Start of GIVEN RECORDS

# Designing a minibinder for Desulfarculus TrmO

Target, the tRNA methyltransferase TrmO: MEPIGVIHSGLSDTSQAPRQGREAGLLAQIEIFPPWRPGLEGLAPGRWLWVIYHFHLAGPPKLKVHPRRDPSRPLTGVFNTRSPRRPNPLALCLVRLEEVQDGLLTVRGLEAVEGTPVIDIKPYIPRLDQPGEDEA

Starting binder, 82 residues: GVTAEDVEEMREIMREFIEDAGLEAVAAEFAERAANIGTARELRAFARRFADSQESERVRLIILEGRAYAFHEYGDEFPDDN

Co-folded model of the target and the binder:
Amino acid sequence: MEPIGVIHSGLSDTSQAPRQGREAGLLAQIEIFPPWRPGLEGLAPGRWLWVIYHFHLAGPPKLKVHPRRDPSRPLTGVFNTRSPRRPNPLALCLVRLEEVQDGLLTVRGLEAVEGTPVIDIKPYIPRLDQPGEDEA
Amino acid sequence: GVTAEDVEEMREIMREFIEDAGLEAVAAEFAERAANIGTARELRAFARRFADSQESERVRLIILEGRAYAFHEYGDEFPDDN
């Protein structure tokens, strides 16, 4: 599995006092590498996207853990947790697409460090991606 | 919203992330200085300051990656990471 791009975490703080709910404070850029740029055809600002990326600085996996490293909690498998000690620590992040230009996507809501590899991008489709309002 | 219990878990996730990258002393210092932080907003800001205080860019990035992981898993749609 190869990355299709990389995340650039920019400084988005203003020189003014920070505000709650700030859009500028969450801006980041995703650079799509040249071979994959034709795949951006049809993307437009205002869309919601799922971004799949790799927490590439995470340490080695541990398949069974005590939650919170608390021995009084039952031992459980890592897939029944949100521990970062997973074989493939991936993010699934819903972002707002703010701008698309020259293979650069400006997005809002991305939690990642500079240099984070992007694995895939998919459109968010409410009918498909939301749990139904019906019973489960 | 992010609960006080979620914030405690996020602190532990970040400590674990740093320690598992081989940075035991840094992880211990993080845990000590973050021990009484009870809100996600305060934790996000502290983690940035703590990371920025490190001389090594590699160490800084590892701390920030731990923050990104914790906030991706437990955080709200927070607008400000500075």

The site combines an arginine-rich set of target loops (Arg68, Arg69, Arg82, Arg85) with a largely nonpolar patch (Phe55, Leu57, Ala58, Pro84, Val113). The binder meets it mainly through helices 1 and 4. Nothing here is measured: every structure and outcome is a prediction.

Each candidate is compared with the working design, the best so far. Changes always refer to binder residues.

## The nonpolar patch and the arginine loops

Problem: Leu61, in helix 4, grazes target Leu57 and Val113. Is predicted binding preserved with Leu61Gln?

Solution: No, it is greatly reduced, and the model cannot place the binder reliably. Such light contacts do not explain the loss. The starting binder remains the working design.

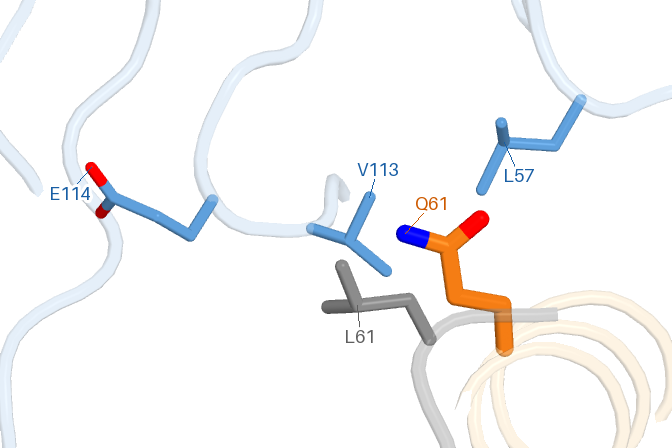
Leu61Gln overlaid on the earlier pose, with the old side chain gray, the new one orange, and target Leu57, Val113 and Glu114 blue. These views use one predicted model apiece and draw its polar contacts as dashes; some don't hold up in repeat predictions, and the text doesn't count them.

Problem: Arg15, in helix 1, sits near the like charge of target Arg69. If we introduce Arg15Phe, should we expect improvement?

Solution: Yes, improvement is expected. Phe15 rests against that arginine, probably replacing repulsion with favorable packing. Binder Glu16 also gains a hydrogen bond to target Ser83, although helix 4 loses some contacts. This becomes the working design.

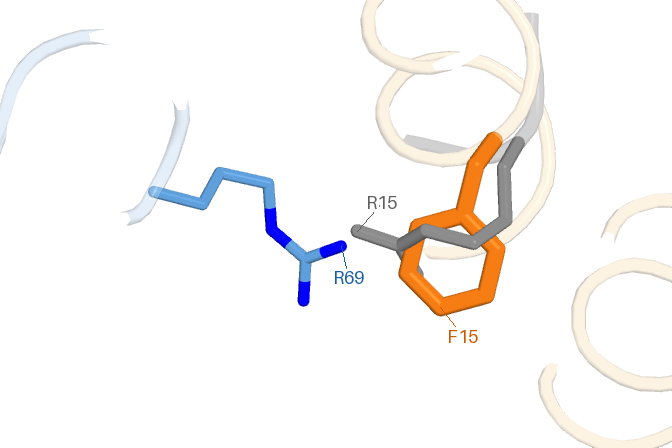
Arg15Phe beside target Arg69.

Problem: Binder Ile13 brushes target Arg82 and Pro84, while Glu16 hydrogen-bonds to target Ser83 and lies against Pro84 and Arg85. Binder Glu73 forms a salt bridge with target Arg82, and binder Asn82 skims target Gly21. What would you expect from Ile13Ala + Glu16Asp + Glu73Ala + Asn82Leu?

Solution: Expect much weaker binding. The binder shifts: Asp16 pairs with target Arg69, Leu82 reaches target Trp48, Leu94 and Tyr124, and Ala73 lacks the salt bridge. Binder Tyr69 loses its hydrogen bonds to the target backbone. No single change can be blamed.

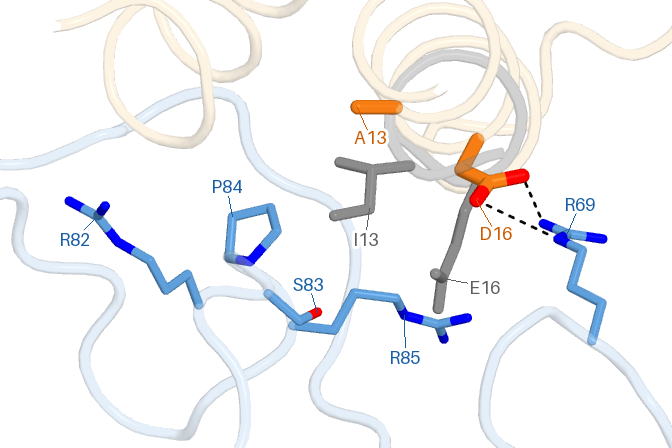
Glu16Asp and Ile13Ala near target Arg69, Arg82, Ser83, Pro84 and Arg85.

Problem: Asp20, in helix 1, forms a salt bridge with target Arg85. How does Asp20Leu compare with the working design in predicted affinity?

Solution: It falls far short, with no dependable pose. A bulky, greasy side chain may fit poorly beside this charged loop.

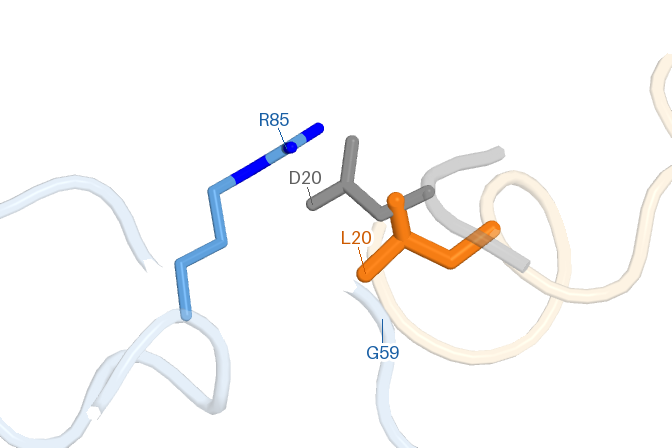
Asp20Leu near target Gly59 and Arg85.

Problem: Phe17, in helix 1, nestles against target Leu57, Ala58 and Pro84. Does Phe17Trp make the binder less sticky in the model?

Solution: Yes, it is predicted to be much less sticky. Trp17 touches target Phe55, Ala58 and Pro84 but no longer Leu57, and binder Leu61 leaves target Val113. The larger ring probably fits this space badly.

End of GIVEN RECORDS

* **GOAL OF THE EXERCISE**
In the records above, find the line that contains "Solution: No, it" and retype it and all lines after it exactly, leaving out any pictures.

* **ANSWER SECTION**
Solution: No, it is greatly reduced, and the model cannot place the binder reliably. Such light contacts do not explain the loss. The starting binder remains the working design.

Leu61Gln overlaid on the earlier pose, with the old side chain gray, the new one orange, and target Leu57, Val113 and Glu114 blue. These views use one predicted model apiece and draw its polar contacts as dashes; some don't hold up in repeat predictions, and the text doesn't count them.

Problem: Arg15, in helix 1, sits near the like charge of target Arg69. If we introduce Arg15Phe, should we expect improvement?

Solution: Yes, improvement is expected. Phe15 rests against that arginine, probably replacing repulsion with favorable packing. Binder Glu16 also gains a hydrogen bond to target Ser83, although helix 4 loses some contacts. This becomes the working design.

Arg15Phe beside target Arg69.

Problem: Binder Ile13 brushes target Arg82 and Pro84, while Glu16 hydrogen-bonds to target Ser83 and lies against Pro84 and Arg85. Binder Glu73 forms a salt bridge with target Arg82, and binder Asn82 skims target Gly21. What would you expect from Ile13Ala + Glu16Asp + Glu73Ala + Asn82Leu?

Solution: Expect much weaker binding. The binder shifts: Asp16 pairs with target Arg69, Leu82 reaches target Trp48, Leu94 and Tyr124, and Ala73 lacks the salt bridge. Binder Tyr69 loses its hydrogen bonds to the target backbone. No single change can be blamed.

Glu16Asp and Ile13Ala near target Arg69, Arg82, Ser83, Pro84 and Arg85.

Problem: Asp20, in helix 1, forms a salt bridge with target Arg85. How does Asp20Leu compare with the working design in predicted affinity?

Solution: It falls far short, with no dependable pose. A bulky, greasy side chain may fit poorly beside this charged loop.

Asp20Leu near target Gly59 and Arg85.

Problem: Phe17, in helix 1, nestles against target Leu57, Ala58 and Pro84. Does Phe17Trp make the binder less sticky in the model?

Solution: Yes, it is predicted to be much less sticky. Trp17 touches target Phe55, Ala58 and Pro84 but no longer Leu57, and binder Leu61 leaves target Val113. The larger ring probably fits this space badly.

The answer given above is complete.